- **RECORDED DATA**:
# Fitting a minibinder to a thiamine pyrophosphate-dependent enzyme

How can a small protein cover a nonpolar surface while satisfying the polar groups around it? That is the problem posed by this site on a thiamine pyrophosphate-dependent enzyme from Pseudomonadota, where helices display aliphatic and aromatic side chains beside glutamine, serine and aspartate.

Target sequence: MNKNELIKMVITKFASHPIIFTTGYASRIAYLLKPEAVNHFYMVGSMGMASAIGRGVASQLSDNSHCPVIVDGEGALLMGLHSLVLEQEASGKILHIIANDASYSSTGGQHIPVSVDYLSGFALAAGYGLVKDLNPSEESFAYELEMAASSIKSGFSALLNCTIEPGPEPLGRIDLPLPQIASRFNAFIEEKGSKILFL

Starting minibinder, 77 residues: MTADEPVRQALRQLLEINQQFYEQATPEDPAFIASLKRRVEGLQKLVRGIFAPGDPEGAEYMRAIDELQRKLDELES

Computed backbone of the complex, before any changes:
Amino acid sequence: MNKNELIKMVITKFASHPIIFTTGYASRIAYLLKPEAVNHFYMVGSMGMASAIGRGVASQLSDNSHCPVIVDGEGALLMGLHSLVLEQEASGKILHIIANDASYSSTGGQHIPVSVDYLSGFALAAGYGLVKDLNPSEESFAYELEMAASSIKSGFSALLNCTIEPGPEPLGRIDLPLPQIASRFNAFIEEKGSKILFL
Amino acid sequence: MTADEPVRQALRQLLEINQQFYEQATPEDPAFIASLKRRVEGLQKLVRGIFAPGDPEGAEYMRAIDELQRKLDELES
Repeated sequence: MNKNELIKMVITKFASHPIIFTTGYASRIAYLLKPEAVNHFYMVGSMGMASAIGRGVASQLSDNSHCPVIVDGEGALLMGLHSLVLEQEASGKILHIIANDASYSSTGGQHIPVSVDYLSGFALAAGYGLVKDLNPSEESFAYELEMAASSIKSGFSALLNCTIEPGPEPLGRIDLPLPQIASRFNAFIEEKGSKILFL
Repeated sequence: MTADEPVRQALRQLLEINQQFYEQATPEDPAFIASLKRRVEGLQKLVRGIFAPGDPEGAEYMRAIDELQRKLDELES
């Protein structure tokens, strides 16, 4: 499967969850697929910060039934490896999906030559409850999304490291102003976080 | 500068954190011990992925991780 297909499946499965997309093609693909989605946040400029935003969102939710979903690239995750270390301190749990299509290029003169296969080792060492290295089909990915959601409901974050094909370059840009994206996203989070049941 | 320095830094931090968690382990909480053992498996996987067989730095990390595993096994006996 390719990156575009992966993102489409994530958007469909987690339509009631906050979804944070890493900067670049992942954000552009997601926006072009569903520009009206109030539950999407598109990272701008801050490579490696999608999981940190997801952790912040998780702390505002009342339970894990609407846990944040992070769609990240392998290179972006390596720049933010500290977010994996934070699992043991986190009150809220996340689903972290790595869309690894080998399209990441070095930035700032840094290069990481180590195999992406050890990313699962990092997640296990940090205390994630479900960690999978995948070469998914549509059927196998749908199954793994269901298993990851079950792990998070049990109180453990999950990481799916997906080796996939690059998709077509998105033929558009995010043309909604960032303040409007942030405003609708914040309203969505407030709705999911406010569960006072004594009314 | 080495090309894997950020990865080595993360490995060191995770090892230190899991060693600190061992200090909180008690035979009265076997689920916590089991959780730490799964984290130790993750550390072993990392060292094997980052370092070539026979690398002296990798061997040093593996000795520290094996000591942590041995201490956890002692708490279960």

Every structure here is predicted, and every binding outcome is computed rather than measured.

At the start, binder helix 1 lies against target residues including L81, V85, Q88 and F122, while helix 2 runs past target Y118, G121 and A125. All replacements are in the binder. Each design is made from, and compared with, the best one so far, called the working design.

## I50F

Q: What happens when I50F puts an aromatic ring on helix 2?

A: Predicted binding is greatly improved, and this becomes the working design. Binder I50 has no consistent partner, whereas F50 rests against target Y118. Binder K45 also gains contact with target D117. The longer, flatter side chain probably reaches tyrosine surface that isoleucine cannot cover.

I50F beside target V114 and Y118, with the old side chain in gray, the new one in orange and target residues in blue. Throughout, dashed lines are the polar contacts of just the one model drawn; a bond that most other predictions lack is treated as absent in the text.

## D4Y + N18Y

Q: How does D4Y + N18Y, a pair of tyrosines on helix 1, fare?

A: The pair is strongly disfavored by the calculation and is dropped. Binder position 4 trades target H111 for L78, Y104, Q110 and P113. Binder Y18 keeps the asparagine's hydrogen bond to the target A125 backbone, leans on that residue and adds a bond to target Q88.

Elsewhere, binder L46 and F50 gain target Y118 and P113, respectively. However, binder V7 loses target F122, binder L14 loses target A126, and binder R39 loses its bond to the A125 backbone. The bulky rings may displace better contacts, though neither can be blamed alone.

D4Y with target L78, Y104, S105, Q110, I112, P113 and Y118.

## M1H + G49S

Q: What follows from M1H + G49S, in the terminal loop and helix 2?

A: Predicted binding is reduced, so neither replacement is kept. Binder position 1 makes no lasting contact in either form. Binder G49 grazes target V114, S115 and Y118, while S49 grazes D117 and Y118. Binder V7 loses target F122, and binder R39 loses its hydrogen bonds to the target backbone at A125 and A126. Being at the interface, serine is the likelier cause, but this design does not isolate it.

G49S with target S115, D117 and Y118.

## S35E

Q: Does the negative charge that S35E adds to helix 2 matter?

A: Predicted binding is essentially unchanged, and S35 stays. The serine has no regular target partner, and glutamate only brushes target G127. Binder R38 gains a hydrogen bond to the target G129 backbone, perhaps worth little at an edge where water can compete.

...

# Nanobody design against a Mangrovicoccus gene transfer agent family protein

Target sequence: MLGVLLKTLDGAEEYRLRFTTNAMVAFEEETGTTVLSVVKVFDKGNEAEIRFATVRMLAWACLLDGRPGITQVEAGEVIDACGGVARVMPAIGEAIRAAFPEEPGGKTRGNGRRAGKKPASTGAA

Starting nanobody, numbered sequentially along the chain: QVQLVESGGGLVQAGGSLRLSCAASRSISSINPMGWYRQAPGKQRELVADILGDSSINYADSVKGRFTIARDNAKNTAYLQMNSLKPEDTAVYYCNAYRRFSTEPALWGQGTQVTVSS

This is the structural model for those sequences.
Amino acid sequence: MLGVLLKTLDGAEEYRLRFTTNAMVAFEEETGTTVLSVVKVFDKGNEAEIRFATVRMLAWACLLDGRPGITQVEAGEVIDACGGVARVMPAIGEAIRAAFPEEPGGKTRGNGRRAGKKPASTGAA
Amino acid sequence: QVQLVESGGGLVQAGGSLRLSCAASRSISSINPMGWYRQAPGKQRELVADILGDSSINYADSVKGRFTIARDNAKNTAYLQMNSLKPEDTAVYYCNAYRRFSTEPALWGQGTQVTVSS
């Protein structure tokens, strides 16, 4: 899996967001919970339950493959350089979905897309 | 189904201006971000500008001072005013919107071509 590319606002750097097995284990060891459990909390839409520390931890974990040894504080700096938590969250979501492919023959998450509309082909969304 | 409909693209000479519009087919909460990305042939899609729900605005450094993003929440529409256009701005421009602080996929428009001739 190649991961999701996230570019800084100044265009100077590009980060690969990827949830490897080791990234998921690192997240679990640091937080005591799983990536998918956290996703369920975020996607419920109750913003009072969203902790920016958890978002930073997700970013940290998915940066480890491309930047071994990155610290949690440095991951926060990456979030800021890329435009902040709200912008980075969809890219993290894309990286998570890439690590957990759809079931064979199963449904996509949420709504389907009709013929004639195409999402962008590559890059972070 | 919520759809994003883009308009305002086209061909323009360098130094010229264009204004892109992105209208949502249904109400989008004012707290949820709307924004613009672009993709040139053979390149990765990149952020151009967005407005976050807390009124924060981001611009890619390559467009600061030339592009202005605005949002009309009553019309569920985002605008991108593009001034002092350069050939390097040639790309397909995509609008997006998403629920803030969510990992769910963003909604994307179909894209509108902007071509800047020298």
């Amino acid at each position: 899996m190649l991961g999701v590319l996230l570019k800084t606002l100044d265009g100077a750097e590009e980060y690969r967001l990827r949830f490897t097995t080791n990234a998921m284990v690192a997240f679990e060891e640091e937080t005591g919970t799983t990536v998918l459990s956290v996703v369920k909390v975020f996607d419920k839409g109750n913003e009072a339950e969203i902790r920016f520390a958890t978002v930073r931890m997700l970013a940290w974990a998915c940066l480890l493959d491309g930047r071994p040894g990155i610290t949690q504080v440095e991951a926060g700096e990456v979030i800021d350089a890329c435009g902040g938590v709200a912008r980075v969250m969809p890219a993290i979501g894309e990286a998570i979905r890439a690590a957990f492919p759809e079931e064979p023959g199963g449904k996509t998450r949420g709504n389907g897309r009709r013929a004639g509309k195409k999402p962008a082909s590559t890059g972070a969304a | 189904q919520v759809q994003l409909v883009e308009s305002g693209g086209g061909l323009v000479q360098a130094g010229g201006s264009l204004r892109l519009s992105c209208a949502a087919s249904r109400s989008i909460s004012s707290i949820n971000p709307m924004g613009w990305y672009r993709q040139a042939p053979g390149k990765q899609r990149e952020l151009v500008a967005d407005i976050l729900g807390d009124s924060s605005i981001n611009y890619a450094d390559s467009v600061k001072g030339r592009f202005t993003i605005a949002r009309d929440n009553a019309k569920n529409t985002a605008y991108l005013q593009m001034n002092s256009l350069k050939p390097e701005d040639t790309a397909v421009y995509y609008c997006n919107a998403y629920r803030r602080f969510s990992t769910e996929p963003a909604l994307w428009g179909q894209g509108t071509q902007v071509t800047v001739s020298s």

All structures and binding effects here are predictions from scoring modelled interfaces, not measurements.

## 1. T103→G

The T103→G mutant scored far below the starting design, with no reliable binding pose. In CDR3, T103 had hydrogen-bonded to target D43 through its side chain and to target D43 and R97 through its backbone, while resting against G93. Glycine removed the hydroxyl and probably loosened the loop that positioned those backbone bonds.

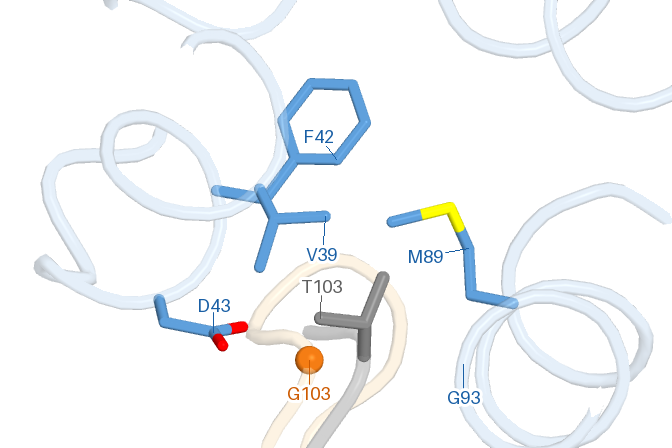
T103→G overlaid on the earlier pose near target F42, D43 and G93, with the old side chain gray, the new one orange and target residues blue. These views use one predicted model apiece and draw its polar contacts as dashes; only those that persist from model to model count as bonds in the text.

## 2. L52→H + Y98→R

- **ABOUT THIS TASK**: For the string "QVQLVESGGGLVQAGGSLRLSCAASRSISSINPMGWYRQAPGKQRELVADILGDSSINYADSVKGRFTIARDNAKNTAYLQMNSLKPEDTAVYYCNAYRRFSTEPALWGQGTQVTVSS", work out how many lines of the data contain it; answer with the number alone.

- **SOLUTION BELOW**: 2